*** INPUT RECORDS Section Begins ***

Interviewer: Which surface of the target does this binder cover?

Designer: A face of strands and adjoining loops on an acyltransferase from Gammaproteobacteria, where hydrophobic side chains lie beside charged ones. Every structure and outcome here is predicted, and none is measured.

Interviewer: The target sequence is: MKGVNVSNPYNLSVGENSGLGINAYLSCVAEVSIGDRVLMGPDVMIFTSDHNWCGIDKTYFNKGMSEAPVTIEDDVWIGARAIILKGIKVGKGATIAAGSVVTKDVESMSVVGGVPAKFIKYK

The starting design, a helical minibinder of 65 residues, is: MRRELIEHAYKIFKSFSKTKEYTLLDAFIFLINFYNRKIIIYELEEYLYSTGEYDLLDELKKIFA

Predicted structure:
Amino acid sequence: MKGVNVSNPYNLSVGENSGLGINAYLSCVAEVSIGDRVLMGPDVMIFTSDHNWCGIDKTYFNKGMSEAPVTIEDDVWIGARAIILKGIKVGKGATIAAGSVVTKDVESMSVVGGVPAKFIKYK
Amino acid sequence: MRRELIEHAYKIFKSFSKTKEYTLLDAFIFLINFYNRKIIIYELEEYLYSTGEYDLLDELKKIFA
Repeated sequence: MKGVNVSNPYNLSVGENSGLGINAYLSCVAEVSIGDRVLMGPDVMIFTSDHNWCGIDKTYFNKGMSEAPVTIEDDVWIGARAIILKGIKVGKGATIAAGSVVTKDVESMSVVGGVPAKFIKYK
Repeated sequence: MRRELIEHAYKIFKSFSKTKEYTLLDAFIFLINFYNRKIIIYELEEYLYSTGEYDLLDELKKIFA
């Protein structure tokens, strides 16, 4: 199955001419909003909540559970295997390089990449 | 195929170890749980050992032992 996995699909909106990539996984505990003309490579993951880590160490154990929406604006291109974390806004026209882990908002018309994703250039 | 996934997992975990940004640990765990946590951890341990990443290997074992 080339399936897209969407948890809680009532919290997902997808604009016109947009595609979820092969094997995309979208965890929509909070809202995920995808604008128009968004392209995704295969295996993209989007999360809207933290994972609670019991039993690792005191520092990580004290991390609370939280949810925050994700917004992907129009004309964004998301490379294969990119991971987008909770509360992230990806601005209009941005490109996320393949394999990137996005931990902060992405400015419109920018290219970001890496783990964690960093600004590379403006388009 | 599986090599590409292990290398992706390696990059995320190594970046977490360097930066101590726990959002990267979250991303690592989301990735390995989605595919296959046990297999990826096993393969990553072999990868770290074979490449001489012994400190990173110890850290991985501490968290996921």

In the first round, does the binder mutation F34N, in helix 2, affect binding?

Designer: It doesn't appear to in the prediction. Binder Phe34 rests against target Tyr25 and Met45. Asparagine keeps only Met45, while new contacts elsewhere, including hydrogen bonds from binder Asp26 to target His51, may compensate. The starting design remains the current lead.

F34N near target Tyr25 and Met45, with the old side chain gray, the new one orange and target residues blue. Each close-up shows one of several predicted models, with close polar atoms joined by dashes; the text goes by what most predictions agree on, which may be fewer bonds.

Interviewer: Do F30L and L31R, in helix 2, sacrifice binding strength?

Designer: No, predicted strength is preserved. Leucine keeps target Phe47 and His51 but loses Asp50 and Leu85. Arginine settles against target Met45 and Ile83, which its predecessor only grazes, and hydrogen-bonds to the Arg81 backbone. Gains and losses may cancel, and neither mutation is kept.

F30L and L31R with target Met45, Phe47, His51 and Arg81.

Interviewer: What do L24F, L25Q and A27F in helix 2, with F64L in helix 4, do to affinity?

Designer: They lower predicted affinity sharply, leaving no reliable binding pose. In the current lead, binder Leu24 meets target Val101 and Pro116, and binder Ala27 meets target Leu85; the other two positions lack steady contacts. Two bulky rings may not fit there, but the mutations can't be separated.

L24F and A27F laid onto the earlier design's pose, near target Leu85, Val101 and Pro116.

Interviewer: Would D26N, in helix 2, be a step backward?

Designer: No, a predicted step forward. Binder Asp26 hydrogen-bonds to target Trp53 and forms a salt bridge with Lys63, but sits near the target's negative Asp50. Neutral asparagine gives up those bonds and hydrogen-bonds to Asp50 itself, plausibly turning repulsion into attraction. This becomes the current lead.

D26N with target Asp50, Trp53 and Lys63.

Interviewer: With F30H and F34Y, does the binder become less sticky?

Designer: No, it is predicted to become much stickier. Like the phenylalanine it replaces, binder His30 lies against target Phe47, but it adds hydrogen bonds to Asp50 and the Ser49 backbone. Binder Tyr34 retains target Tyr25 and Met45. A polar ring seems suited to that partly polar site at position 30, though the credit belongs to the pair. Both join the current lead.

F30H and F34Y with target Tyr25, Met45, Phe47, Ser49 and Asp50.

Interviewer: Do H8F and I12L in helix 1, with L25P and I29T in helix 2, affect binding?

*** INPUT RECORDS Section Ends ***

▸ **PROBLEM DESCRIPTION**
Line by line, copy the data above exactly as it reads.

▸ **TASK RESULT**
Interviewer: Which surface of the target does this binder cover?

Designer: A face of strands and adjoining loops on an acyltransferase from Gammaproteobacteria, where hydrophobic side chains lie beside charged ones. Every structure and outcome here is predicted, and none is measured.

Interviewer: The target sequence is: MKGVNVSNPYNLSVGENSGLGINAYLSCVAEVSIGDRVLMGPDVMIFTSDHNWCGIDKTYFNKGMSEAPVTIEDDVWIGARAIILKGIKVGKGATIAAGSVVTKDVESMSVVGGVPAKFIKYK

The starting design, a helical minibinder of 65 residues, is: MRRELIEHAYKIFKSFSKTKEYTLLDAFIFLINFYNRKIIIYELEEYLYSTGEYDLLDELKKIFA

Predicted structure:
Amino acid sequence: MKGVNVSNPYNLSVGENSGLGINAYLSCVAEVSIGDRVLMGPDVMIFTSDHNWCGIDKTYFNKGMSEAPVTIEDDVWIGARAIILKGIKVGKGATIAAGSVVTKDVESMSVVGGVPAKFIKYK
Amino acid sequence: MRRELIEHAYKIFKSFSKTKEYTLLDAFIFLINFYNRKIIIYELEEYLYSTGEYDLLDELKKIFA
Repeated sequence: MKGVNVSNPYNLSVGENSGLGINAYLSCVAEVSIGDRVLMGPDVMIFTSDHNWCGIDKTYFNKGMSEAPVTIEDDVWIGARAIILKGIKVGKGATIAAGSVVTKDVESMSVVGGVPAKFIKYK
Repeated sequence: MRRELIEHAYKIFKSFSKTKEYTLLDAFIFLINFYNRKIIIYELEEYLYSTGEYDLLDELKKIFA
């Protein structure tokens, strides 16, 4: 199955001419909003909540559970295997390089990449 | 195929170890749980050992032992 996995699909909106990539996984505990003309490579993951880590160490154990929406604006291109974390806004026209882990908002018309994703250039 | 996934997992975990940004640990765990946590951890341990990443290997074992 080339399936897209969407948890809680009532919290997902997808604009016109947009595609979820092969094997995309979208965890929509909070809202995920995808604008128009968004392209995704295969295996993209989007999360809207933290994972609670019991039993690792005191520092990580004290991390609370939280949810925050994700917004992907129009004309964004998301490379294969990119991971987008909770509360992230990806601005209009941005490109996320393949394999990137996005931990902060992405400015419109920018290219970001890496783990964690960093600004590379403006388009 | 599986090599590409292990290398992706390696990059995320190594970046977490360097930066101590726990959002990267979250991303690592989301990735390995989605595919296959046990297999990826096993393969990553072999990868770290074979490449001489012994400190990173110890850290991985501490968290996921």

In the first round, does the binder mutation F34N, in helix 2, affect binding?

Designer: It doesn't appear to in the prediction. Binder Phe34 rests against target Tyr25 and Met45. Asparagine keeps only Met45, while new contacts elsewhere, including hydrogen bonds from binder Asp26 to target His51, may compensate. The starting design remains the current lead.

F34N near target Tyr25 and Met45, with the old side chain gray, the new one orange and target residues blue. Each close-up shows one of several predicted models, with close polar atoms joined by dashes; the text goes by what most predictions agree on, which may be fewer bonds.

Interviewer: Do F30L and L31R, in helix 2, sacrifice binding strength?

Designer: No, predicted strength is preserved. Leucine keeps target Phe47 and His51 but loses Asp50 and Leu85. Arginine settles against target Met45 and Ile83, which its predecessor only grazes, and hydrogen-bonds to the Arg81 backbone. Gains and losses may cancel, and neither mutation is kept.

F30L and L31R with target Met45, Phe47, His51 and Arg81.

Interviewer: What do L24F, L25Q and A27F in helix 2, with F64L in helix 4, do to affinity?

Designer: They lower predicted affinity sharply, leaving no reliable binding pose. In the current lead, binder Leu24 meets target Val101 and Pro116, and binder Ala27 meets target Leu85; the other two positions lack steady contacts. Two bulky rings may not fit there, but the mutations can't be separated.

L24F and A27F laid onto the earlier design's pose, near target Leu85, Val101 and Pro116.

Interviewer: Would D26N, in helix 2, be a step backward?

Designer: No, a predicted step forward. Binder Asp26 hydrogen-bonds to target Trp53 and forms a salt bridge with Lys63, but sits near the target's negative Asp50. Neutral asparagine gives up those bonds and hydrogen-bonds to Asp50 itself, plausibly turning repulsion into attraction. This becomes the current lead.

D26N with target Asp50, Trp53 and Lys63.

Interviewer: With F30H and F34Y, does the binder become less sticky?

Designer: No, it is predicted to become much stickier. Like the phenylalanine it replaces, binder His30 lies against target Phe47, but it adds hydrogen bonds to Asp50 and the Ser49 backbone. Binder Tyr34 retains target Tyr25 and Met45. A polar ring seems suited to that partly polar site at position 30, though the credit belongs to the pair. Both join the current lead.

F30H and F34Y with target Tyr25, Met45, Phe47, Ser49 and Asp50.

Interviewer: Do H8F and I12L in helix 1, with L25P and I29T in helix 2, affect binding?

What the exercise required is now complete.